A similar way the political right tacitly, thoughtlessly concedes the premises of the political left is when they use the term identity politics. This term is intended to criticize the left's constant focus on race, sex, and ethnicity in their arguments and agendas. However, what their use of this term actually does is tacitly accept the premise that one's "identity" is equivalent to one's genetic attributes -- and nothing more.

But "identity" is individual, not collective. When we "identify" something, we distinguish it from everything else by focusing on its unique, particular attributes. Your identity is not my identity. But a so-called identity resting on widely shared attributes, like race or sex, is no "identity" at all. It is homogenized class membership.

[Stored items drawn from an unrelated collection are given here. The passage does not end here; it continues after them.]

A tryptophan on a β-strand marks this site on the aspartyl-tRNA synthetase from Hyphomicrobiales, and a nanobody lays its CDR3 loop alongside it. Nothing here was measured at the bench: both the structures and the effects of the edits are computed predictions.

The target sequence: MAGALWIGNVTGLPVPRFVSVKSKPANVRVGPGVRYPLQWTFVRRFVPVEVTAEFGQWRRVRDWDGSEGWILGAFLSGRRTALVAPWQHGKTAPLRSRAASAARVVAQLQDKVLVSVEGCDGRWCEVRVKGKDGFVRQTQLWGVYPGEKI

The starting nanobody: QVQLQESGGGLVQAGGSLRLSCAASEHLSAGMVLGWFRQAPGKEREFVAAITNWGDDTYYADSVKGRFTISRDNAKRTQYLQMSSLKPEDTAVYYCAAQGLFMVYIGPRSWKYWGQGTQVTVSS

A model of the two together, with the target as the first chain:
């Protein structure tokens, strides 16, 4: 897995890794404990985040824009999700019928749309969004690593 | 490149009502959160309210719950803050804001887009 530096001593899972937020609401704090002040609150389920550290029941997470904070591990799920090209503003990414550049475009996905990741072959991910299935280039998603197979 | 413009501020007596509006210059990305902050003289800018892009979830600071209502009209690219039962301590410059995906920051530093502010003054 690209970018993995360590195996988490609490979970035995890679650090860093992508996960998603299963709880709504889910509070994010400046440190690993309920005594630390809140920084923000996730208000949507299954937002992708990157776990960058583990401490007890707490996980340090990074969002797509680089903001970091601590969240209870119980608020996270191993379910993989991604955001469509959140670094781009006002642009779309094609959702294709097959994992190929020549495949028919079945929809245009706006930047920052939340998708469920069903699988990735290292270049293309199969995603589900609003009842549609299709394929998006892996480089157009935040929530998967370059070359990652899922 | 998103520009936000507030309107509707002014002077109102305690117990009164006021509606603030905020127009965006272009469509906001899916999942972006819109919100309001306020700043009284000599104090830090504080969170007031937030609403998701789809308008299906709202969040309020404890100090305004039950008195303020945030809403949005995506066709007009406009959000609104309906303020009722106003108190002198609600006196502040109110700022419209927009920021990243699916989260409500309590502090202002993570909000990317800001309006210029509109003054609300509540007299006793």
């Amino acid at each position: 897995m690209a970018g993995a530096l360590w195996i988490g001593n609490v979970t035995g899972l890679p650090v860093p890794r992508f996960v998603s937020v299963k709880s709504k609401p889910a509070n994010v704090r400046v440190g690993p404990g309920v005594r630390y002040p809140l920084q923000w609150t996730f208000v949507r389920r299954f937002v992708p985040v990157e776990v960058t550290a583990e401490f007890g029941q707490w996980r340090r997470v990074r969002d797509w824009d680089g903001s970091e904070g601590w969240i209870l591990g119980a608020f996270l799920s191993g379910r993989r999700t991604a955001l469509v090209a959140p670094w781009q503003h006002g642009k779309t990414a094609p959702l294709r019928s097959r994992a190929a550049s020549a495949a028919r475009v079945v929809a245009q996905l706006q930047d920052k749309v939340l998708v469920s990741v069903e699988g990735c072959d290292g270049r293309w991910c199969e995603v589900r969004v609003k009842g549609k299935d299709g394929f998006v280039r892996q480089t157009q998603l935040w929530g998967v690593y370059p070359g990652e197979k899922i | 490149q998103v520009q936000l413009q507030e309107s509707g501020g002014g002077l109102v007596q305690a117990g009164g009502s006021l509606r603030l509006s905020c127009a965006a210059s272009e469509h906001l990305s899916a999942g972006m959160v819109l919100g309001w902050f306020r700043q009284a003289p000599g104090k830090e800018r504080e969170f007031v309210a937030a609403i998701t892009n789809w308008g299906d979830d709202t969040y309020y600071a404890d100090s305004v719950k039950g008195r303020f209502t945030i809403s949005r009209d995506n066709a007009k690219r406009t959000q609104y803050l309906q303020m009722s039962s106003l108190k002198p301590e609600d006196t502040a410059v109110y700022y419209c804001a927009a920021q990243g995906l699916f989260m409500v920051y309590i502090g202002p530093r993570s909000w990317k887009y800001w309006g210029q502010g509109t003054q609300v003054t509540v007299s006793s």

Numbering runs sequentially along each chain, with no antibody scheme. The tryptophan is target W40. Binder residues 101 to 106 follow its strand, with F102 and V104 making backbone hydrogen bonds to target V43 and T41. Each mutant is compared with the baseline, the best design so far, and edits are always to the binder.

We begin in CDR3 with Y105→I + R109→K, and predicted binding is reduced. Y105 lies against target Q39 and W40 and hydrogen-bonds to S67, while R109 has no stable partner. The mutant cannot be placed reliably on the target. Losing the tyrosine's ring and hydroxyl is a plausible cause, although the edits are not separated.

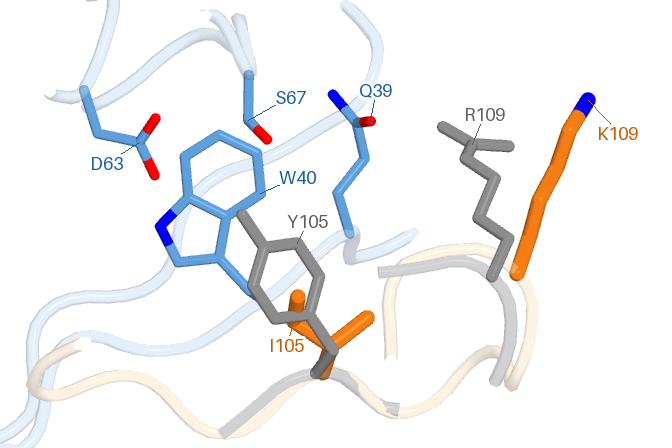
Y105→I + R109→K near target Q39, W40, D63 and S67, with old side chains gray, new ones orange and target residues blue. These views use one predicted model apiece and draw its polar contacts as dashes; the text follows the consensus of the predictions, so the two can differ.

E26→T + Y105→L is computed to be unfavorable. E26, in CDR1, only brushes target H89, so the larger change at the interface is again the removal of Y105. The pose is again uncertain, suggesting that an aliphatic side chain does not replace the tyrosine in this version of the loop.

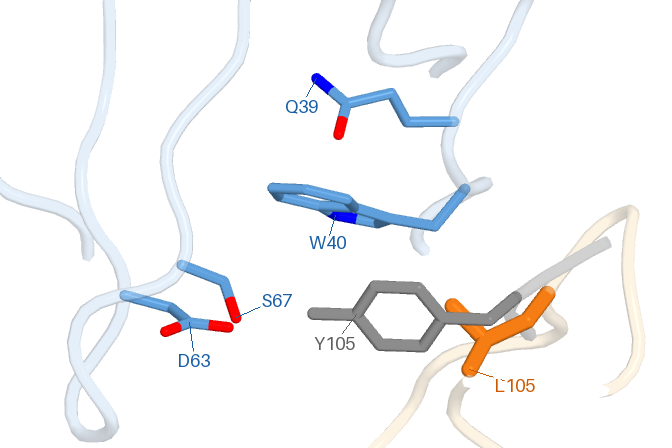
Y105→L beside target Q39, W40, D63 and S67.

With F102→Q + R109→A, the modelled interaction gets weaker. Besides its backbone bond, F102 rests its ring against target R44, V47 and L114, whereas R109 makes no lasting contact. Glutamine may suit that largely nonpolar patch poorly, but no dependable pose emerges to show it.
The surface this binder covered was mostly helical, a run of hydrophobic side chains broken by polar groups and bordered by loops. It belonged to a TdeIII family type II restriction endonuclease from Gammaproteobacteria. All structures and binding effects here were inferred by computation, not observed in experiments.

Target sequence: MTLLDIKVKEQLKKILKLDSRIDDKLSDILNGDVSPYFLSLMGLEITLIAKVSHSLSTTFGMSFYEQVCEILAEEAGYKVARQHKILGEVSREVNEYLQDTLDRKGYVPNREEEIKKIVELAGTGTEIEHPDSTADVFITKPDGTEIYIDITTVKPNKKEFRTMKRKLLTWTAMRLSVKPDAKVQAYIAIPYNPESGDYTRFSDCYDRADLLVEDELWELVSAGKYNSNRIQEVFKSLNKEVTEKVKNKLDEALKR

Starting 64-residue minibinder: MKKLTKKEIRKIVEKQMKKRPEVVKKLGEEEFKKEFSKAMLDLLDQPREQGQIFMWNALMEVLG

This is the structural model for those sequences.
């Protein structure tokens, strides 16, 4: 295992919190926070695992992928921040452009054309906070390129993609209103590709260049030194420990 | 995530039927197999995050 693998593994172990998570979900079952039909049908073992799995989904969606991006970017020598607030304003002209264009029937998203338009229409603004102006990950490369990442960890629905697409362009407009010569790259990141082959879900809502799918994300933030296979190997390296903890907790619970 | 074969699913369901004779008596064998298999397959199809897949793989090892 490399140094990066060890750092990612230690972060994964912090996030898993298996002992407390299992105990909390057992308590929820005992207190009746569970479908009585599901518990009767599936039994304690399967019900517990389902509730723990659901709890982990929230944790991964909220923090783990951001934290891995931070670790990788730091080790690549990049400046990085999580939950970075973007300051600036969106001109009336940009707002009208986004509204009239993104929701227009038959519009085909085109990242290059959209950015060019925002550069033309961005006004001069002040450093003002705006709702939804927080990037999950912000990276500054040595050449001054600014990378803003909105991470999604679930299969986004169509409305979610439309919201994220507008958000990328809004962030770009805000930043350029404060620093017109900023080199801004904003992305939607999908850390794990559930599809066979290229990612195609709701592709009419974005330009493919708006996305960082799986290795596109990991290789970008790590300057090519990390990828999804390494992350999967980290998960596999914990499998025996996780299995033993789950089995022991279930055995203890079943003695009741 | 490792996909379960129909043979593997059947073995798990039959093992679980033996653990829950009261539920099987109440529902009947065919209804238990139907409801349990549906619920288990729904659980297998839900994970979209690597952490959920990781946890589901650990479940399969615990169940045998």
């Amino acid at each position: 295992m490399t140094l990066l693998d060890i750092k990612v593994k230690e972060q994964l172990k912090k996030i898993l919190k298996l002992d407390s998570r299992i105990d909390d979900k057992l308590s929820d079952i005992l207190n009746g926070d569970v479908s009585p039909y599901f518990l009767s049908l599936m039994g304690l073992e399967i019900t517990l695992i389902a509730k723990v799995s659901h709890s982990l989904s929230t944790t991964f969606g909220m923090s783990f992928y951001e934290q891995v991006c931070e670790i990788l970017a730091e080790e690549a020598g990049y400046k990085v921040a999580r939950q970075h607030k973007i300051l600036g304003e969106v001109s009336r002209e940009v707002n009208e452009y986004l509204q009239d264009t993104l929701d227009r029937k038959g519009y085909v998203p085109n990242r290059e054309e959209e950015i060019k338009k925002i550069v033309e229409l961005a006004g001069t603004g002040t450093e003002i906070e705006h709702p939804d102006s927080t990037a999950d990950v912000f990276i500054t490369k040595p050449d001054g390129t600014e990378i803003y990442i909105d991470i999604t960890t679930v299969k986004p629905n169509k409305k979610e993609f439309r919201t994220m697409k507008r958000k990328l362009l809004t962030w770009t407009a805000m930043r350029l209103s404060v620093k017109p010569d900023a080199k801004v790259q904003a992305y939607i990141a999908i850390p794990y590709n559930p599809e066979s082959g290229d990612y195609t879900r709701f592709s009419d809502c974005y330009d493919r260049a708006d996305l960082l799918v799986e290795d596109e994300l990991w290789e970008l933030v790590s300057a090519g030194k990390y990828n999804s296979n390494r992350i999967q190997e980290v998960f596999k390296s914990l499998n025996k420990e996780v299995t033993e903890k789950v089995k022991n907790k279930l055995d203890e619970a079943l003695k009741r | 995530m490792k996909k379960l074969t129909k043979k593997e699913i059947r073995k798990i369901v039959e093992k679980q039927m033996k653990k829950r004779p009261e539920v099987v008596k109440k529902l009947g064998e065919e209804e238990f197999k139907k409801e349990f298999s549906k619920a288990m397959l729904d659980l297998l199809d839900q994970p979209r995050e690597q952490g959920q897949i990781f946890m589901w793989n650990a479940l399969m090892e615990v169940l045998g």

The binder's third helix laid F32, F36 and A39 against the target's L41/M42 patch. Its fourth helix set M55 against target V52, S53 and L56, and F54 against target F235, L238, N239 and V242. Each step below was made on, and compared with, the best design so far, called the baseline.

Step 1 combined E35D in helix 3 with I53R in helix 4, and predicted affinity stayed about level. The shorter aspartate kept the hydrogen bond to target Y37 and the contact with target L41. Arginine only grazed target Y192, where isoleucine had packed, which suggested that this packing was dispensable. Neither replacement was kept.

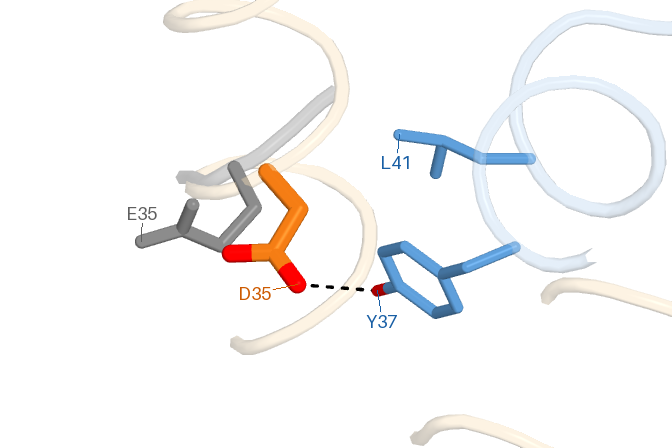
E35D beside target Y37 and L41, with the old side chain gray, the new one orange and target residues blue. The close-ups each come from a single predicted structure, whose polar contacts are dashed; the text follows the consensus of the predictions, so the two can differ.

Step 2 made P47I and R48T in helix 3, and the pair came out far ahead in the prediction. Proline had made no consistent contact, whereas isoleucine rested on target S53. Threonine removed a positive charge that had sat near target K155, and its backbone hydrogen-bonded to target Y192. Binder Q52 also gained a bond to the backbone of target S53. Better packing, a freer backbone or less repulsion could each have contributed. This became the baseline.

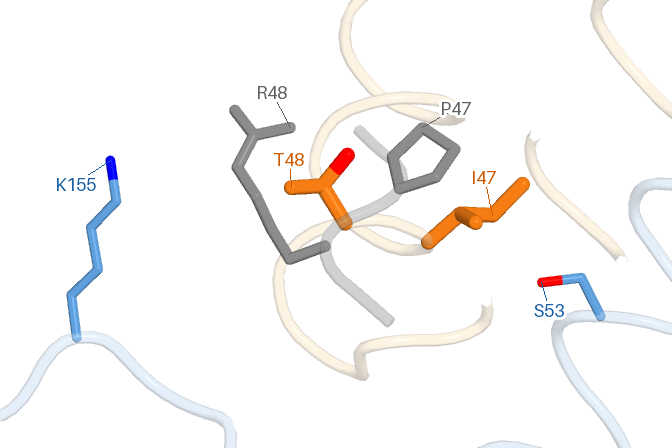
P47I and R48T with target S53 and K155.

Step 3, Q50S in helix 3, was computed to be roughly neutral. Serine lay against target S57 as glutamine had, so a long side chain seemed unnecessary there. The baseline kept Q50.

Using the term "identity politics" thus concedes that identity is, in truth, nothing more than collectively shared attributes. It tacitly ratifies our thinking about identity in terms of groups and classes -- which is exactly the goal of the collectivists. In addition, it is too narrow a term: "identity politics" reduces to mere politics what is actually a much broader worldview and outlook.

Today's "woke" collectivists want to obliterate individualism -- seeing and judging people as individuals -- and instead to substitute tribalism: seeing and judging people as members of DNA-based groups, classes, and collectives. We need to employ language that makes this clear.

To that end, I suggest critics of collectivists use terms like racial tribalism/tribalists or sexual tribalism/tribalists to specify the mindset and worldview they oppose. "I oppose identity politics" is vague and misleading. However, "I see and judge people as individuals, not as racial and sexual tribes" is an easy-to-grasp, appealing, and ultimately winning position.

One caveat: There is a subset of collectivist tribalists on today's political right, too. It's understandable that they'd be uncomfortable with my suggestion that we identify ourselves as individualists who are opposed to all forms of tribalism. But those of us who are individualists can, by publicly rejecting "racial tribalism" or "ethnic tribalism" or "national tribalism," at least get right-wing collectivists to identify themselves. It's always good to know who your real friends and foes are, and it's time we smoked them out.